■ Problem details
Scan the records below, and wherever a line has the word "structures", pull it out.

■ Task material
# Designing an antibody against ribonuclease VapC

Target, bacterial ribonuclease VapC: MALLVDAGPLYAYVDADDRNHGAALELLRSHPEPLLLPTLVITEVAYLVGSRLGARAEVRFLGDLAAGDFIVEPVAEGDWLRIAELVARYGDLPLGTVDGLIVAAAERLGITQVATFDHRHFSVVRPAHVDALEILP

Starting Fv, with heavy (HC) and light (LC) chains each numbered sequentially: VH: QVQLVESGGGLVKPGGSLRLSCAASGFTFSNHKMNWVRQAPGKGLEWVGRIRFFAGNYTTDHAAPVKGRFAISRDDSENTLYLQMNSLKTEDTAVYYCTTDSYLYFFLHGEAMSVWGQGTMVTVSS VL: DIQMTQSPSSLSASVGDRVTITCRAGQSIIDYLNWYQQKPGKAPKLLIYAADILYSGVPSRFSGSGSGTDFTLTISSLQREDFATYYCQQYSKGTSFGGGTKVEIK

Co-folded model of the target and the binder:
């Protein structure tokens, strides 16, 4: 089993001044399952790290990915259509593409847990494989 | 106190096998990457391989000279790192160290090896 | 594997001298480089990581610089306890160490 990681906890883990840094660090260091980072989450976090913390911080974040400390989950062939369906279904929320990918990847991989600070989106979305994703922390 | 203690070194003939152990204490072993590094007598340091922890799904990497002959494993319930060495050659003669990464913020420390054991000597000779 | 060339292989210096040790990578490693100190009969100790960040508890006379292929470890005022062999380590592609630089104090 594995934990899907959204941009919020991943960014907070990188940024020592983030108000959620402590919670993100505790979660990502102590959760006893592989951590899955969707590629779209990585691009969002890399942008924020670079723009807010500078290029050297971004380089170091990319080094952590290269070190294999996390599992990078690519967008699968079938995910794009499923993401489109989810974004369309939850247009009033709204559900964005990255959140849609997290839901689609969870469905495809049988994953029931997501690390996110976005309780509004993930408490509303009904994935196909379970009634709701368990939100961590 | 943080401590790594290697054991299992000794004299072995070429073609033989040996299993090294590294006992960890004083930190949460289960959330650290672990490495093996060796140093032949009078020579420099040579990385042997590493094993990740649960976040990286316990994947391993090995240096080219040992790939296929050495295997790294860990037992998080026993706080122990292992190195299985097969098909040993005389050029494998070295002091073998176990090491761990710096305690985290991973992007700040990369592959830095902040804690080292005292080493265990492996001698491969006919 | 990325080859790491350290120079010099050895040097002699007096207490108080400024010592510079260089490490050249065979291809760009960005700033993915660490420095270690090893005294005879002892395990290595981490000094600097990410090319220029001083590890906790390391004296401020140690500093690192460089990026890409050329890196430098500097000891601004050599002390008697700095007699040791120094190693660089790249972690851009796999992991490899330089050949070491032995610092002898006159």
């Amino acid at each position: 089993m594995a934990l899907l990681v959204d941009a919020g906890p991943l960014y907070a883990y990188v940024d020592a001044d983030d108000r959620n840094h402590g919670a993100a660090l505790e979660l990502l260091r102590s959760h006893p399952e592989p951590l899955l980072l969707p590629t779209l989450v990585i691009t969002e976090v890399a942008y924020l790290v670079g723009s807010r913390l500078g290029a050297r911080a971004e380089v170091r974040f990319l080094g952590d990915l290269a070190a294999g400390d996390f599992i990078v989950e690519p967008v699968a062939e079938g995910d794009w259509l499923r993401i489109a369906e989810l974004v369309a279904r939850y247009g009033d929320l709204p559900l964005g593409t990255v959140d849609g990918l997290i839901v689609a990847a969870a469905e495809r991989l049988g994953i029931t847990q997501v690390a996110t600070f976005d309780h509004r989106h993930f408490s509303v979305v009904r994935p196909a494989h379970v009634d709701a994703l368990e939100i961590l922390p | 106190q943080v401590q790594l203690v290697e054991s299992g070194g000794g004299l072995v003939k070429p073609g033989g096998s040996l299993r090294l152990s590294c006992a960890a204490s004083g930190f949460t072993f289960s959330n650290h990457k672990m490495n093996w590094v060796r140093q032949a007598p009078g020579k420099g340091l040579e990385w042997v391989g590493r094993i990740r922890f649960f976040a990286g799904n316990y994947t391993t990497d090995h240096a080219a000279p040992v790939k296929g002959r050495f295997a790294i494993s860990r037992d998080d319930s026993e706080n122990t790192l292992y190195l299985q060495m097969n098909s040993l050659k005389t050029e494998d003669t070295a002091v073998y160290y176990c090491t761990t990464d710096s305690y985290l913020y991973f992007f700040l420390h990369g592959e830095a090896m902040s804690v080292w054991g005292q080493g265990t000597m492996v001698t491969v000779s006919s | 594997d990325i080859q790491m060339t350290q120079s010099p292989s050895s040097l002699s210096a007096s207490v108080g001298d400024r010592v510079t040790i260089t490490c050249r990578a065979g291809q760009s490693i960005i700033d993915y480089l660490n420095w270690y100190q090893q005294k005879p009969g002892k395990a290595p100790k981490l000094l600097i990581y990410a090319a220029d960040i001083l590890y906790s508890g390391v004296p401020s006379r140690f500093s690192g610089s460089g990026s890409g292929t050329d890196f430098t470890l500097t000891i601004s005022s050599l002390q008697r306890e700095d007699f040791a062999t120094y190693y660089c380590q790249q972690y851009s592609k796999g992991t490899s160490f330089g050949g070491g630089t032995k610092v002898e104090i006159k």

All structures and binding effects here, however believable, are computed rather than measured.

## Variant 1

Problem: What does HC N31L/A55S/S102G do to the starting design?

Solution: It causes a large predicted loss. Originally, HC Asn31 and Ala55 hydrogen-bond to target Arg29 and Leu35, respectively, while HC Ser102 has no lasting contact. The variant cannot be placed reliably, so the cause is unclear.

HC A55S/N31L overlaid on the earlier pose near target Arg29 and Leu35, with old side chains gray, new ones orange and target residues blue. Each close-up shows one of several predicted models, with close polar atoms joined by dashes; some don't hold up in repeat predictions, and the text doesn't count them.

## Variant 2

---

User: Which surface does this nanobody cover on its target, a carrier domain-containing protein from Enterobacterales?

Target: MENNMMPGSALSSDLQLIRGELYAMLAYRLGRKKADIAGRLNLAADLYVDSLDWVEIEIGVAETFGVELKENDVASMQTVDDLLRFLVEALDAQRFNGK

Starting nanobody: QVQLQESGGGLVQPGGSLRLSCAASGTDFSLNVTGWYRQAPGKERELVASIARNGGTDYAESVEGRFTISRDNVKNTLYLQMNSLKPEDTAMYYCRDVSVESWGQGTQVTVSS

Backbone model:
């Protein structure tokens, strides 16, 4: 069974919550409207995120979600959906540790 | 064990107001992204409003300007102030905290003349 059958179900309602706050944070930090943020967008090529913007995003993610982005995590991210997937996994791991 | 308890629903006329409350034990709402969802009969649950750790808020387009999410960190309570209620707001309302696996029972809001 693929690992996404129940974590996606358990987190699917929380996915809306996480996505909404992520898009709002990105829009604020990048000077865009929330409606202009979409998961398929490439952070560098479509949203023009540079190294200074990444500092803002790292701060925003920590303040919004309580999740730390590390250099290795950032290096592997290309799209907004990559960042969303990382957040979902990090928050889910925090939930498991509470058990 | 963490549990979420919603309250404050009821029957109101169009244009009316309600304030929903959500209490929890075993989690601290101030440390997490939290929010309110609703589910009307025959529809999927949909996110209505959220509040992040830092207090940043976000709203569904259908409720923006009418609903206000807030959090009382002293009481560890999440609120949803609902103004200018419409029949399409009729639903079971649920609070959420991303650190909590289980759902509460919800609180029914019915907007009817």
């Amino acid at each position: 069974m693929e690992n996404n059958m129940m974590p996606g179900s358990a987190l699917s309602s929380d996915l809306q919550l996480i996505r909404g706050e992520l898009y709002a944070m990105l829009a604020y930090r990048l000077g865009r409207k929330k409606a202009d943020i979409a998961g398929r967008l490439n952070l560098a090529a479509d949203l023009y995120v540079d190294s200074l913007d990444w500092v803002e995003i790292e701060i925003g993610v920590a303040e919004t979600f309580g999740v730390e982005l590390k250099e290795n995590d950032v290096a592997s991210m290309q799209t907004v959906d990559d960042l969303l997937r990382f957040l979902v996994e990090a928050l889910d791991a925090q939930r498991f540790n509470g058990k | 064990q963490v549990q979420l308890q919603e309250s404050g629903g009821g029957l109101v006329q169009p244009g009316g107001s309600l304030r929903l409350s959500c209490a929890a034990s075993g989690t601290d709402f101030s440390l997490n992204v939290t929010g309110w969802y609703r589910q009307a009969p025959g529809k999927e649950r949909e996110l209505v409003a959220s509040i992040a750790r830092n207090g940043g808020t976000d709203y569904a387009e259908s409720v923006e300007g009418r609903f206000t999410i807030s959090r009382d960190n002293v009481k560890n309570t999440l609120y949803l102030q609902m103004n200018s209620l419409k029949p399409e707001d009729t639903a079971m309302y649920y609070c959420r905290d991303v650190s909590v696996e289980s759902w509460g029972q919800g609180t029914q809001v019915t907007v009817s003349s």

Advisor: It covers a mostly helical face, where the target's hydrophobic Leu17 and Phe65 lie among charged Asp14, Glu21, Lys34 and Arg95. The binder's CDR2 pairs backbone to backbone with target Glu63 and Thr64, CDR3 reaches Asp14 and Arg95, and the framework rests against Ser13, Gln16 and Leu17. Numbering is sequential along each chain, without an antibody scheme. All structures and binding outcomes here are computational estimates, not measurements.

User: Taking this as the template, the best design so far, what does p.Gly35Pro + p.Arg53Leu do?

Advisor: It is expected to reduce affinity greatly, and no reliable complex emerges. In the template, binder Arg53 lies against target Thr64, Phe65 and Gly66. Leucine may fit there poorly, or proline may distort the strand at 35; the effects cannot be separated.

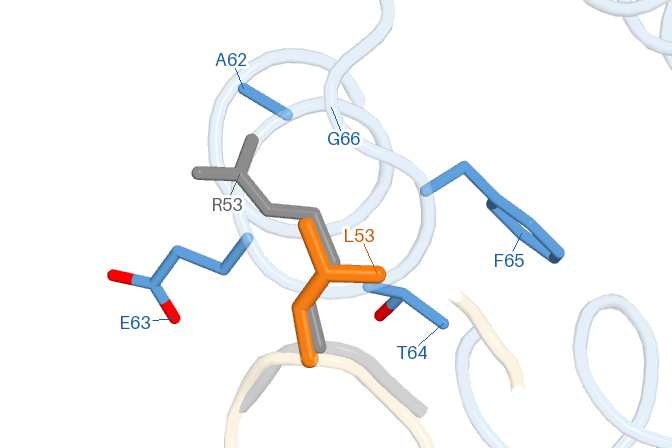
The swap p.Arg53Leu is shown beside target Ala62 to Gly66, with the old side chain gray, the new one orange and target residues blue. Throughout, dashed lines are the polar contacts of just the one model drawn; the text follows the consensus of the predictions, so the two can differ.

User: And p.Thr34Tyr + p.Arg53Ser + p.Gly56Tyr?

■ Exercise answer
All structures and binding effects here, however believable, are computed rather than measured.
Advisor: It covers a mostly helical face, where the target's hydrophobic Leu17 and Phe65 lie among charged Asp14, Glu21, Lys34 and Arg95. The binder's CDR2 pairs backbone to backbone with target Glu63 and Thr64, CDR3 reaches Asp14 and Arg95, and the framework rests against Ser13, Gln16 and Leu17. Numbering is sequential along each chain, without an antibody scheme. All structures and binding outcomes here are computational estimates, not measurements.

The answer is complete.